- ACTION ITEM -
Scan the material for the word "binding", then return every line where it appears.

- MATERIAL PROVIDED -

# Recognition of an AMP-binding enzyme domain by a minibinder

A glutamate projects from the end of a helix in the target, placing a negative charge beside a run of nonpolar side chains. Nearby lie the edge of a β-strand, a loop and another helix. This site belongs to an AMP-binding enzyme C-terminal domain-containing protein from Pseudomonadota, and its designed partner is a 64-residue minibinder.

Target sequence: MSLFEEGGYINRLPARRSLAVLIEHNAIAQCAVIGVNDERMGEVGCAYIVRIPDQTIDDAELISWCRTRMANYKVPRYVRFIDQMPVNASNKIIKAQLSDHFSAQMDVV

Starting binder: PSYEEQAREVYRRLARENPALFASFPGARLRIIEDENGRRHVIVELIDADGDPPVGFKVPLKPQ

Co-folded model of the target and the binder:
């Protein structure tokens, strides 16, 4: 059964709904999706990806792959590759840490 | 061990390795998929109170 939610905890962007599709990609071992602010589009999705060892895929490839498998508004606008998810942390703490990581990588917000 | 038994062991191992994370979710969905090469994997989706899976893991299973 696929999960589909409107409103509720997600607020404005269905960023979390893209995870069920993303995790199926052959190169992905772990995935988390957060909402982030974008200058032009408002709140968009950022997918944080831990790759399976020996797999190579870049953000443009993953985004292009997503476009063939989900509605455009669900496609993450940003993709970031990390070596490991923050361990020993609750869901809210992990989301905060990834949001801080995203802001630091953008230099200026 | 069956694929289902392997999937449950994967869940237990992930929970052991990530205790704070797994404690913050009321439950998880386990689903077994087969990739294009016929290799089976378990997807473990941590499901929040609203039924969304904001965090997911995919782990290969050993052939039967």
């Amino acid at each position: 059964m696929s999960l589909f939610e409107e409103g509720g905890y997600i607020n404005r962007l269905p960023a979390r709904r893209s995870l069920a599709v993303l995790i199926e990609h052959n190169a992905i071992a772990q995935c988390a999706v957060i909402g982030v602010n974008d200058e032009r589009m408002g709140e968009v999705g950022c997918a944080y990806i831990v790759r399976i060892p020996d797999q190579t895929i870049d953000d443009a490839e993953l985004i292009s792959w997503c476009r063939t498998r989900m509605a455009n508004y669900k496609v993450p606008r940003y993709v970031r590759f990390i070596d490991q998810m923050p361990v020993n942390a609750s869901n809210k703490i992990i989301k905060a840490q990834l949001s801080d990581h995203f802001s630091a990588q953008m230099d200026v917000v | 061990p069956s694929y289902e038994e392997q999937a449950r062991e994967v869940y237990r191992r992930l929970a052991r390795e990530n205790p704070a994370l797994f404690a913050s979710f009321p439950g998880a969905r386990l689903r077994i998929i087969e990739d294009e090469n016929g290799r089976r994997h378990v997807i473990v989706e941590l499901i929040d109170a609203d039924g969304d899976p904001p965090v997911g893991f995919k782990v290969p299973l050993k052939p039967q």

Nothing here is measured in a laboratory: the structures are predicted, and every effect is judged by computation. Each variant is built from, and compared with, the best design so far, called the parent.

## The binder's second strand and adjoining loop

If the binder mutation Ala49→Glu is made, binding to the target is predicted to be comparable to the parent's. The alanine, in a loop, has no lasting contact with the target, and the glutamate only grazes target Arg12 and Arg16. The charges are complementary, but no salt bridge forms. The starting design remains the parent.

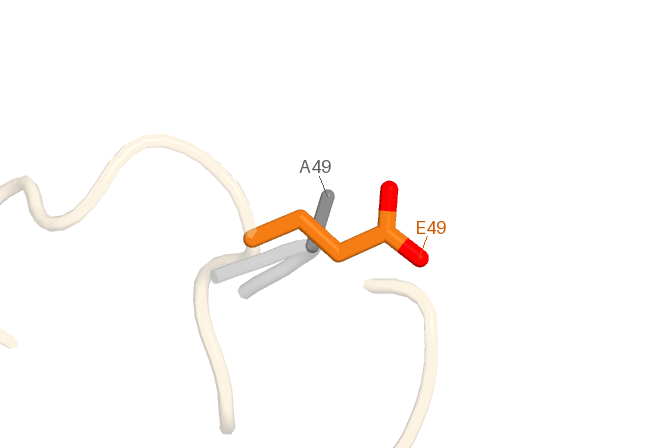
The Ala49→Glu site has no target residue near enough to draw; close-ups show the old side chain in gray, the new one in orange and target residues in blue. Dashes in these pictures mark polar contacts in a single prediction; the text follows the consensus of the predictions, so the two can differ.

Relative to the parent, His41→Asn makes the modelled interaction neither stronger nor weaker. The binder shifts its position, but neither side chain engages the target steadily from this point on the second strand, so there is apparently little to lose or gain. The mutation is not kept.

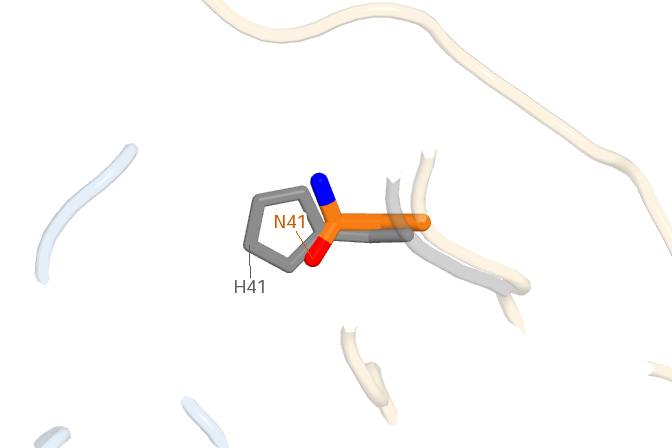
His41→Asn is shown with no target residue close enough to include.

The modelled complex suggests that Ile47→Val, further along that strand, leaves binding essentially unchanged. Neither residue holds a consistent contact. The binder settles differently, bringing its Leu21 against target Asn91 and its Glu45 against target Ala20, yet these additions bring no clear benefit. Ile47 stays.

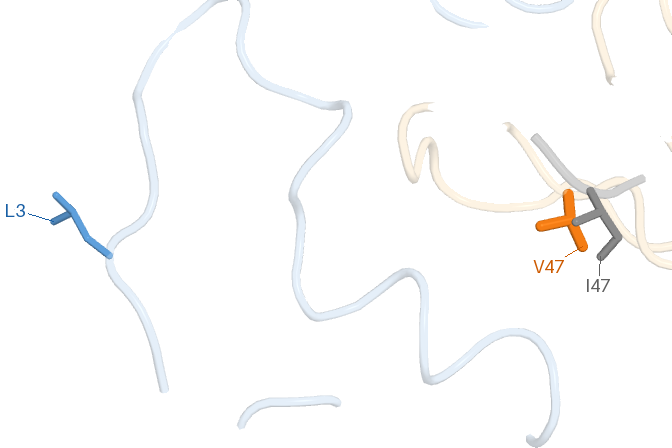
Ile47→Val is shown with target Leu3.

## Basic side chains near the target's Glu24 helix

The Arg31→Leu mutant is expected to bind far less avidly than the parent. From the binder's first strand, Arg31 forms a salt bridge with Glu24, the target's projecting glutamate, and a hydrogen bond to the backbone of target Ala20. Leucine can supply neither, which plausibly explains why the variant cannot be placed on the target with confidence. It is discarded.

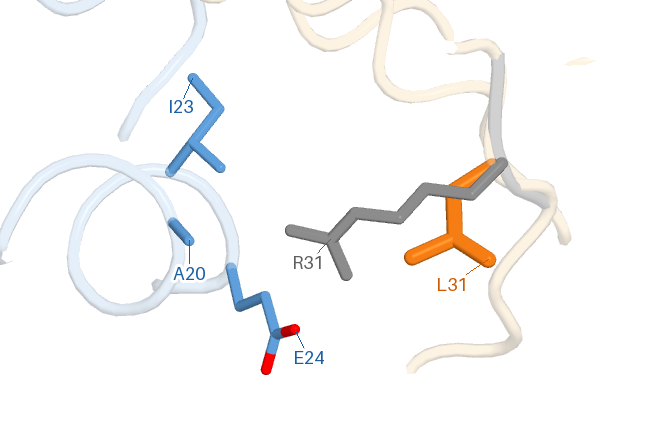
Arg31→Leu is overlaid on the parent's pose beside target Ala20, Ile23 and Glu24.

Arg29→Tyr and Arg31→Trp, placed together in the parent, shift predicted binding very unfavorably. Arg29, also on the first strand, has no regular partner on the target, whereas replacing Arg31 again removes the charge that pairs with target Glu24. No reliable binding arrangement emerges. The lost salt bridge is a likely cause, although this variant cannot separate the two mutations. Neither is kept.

- SOLVED PROBLEM -
# Recognition of an AMP-binding enzyme domain by a minibinder
A glutamate projects from the end of a helix in the target, placing a negative charge beside a run of nonpolar side chains. Nearby lie the edge of a β-strand, a loop and another helix. This site belongs to an AMP-binding enzyme C-terminal domain-containing protein from Pseudomonadota, and its designed partner is a 64-residue minibinder.
If the binder mutation Ala49→Glu is made, binding to the target is predicted to be comparable to the parent's. The alanine, in a loop, has no lasting contact with the target, and the glutamate only grazes target Arg12 and Arg16. The charges are complementary, but no salt bridge forms. The starting design remains the parent.
The modelled complex suggests that Ile47→Val, further along that strand, leaves binding essentially unchanged. Neither residue holds a consistent contact. The binder settles differently, bringing its Leu21 against target Asn91 and its Glu45 against target Ala20, yet these additions bring no clear benefit. Ile47 stays.
Arg29→Tyr and Arg31→Trp, placed together in the parent, shift predicted binding very unfavorably. Arg29, also on the first strand, has no regular partner on the target, whereas replacing Arg31 again removes the charge that pairs with target Glu24. No reliable binding arrangement emerges. The lost salt bridge is a likely cause, although this variant cannot separate the two mutations. Neither is kept.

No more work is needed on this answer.